▶ [ABOUT THIS TASK]:
Output all of the records word for word and drop the images.
** PROVIDED DATA follows **
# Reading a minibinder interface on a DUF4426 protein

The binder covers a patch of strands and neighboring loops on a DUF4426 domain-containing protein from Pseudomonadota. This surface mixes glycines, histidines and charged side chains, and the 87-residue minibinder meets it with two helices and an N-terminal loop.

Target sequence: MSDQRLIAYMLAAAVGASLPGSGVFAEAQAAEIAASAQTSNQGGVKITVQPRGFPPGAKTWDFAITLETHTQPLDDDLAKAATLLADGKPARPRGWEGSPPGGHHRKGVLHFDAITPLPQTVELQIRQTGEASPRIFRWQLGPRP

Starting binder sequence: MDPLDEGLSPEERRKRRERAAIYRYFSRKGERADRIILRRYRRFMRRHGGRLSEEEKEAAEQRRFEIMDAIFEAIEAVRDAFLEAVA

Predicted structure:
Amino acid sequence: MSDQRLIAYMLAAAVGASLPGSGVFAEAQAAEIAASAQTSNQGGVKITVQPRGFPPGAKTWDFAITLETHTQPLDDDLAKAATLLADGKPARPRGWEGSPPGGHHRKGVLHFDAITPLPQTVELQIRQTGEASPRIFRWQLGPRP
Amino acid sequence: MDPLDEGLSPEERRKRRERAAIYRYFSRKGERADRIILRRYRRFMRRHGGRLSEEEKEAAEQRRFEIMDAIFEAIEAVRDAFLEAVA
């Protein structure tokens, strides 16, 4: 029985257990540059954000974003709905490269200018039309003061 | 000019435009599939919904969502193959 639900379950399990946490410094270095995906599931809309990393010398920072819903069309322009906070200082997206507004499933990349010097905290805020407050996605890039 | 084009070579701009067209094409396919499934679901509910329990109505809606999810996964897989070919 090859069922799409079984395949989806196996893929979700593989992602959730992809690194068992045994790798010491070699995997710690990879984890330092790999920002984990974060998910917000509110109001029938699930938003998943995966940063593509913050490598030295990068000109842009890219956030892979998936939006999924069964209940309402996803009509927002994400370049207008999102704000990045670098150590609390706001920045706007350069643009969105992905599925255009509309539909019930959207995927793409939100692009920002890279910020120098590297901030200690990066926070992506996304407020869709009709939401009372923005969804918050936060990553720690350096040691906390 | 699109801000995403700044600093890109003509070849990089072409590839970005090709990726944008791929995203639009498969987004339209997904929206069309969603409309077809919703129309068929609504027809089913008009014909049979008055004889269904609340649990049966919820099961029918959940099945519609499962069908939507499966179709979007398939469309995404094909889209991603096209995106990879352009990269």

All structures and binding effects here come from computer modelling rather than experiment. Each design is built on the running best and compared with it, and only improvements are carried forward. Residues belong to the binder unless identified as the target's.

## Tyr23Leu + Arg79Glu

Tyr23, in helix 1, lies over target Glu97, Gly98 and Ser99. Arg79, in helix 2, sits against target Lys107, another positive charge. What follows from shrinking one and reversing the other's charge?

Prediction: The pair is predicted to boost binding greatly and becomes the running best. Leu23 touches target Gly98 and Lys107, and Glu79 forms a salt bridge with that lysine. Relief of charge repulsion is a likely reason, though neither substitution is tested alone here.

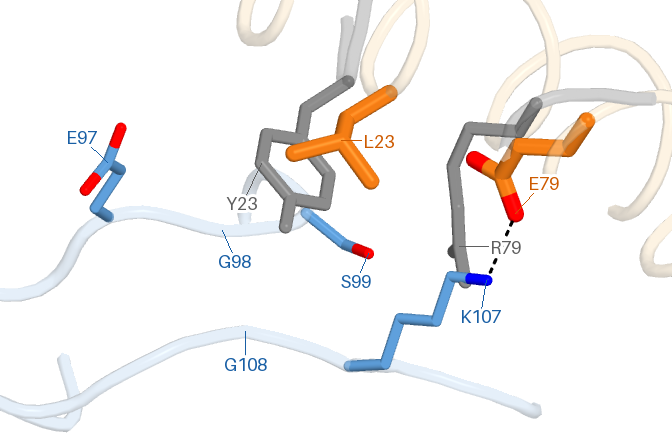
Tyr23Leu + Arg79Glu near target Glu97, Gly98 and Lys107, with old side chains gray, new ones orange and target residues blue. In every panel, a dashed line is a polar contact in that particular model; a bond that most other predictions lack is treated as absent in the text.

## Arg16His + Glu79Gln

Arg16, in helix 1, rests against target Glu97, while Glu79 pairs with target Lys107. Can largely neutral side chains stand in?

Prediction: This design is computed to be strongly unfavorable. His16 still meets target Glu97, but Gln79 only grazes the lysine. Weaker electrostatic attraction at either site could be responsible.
** End of PROVIDED DATA **
▶ [RESPONSE TO THE EXERCISE]:
# Reading a minibinder interface on a DUF4426 protein

The binder covers a patch of strands and neighboring loops on a DUF4426 domain-containing protein from Pseudomonadota. This surface mixes glycines, histidines and charged side chains, and the 87-residue minibinder meets it with two helices and an N-terminal loop.

Target sequence: MSDQRLIAYMLAAAVGASLPGSGVFAEAQAAEIAASAQTSNQGGVKITVQPRGFPPGAKTWDFAITLETHTQPLDDDLAKAATLLADGKPARPRGWEGSPPGGHHRKGVLHFDAITPLPQTVELQIRQTGEASPRIFRWQLGPRP

Starting binder sequence: MDPLDEGLSPEERRKRRERAAIYRYFSRKGERADRIILRRYRRFMRRHGGRLSEEEKEAAEQRRFEIMDAIFEAIEAVRDAFLEAVA

Predicted structure:
Amino acid sequence: MSDQRLIAYMLAAAVGASLPGSGVFAEAQAAEIAASAQTSNQGGVKITVQPRGFPPGAKTWDFAITLETHTQPLDDDLAKAATLLADGKPARPRGWEGSPPGGHHRKGVLHFDAITPLPQTVELQIRQTGEASPRIFRWQLGPRP
Amino acid sequence: MDPLDEGLSPEERRKRRERAAIYRYFSRKGERADRIILRRYRRFMRRHGGRLSEEEKEAAEQRRFEIMDAIFEAIEAVRDAFLEAVA
């Protein structure tokens, strides 16, 4: 029985257990540059954000974003709905490269200018039309003061 | 000019435009599939919904969502193959 639900379950399990946490410094270095995906599931809309990393010398920072819903069309322009906070200082997206507004499933990349010097905290805020407050996605890039 | 084009070579701009067209094409396919499934679901509910329990109505809606999810996964897989070919 090859069922799409079984395949989806196996893929979700593989992602959730992809690194068992045994790798010491070699995997710690990879984890330092790999920002984990974060998910917000509110109001029938699930938003998943995966940063593509913050490598030295990068000109842009890219956030892979998936939006999924069964209940309402996803009509927002994400370049207008999102704000990045670098150590609390706001920045706007350069643009969105992905599925255009509309539909019930959207995927793409939100692009920002890279910020120098590297901030200690990066926070992506996304407020869709009709939401009372923005969804918050936060990553720690350096040691906390 | 699109801000995403700044600093890109003509070849990089072409590839970005090709990726944008791929995203639009498969987004339209997904929206069309969603409309077809919703129309068929609504027809089913008009014909049979008055004889269904609340649990049966919820099961029918959940099945519609499962069908939507499966179709979007398939469309995404094909889209991603096209995106990879352009990269």

All structures and binding effects here come from computer modelling rather than experiment. Each design is built on the running best and compared with it, and only improvements are carried forward. Residues belong to the binder unless identified as the target's.

## Tyr23Leu + Arg79Glu

Tyr23, in helix 1, lies over target Glu97, Gly98 and Ser99. Arg79, in helix 2, sits against target Lys107, another positive charge. What follows from shrinking one and reversing the other's charge?

Prediction: The pair is predicted to boost binding greatly and becomes the running best. Leu23 touches target Gly98 and Lys107, and Glu79 forms a salt bridge with that lysine. Relief of charge repulsion is a likely reason, though neither substitution is tested alone here.

Tyr23Leu + Arg79Glu near target Glu97, Gly98 and Lys107, with old side chains gray, new ones orange and target residues blue. In every panel, a dashed line is a polar contact in that particular model; a bond that most other predictions lack is treated as absent in the text.

## Arg16His + Glu79Gln

Arg16, in helix 1, rests against target Glu97, while Glu79 pairs with target Lys107. Can largely neutral side chains stand in?

Prediction: This design is computed to be strongly unfavorable. His16 still meets target Glu97, but Gln79 only grazes the lysine. Weaker electrostatic attraction at either site could be responsible.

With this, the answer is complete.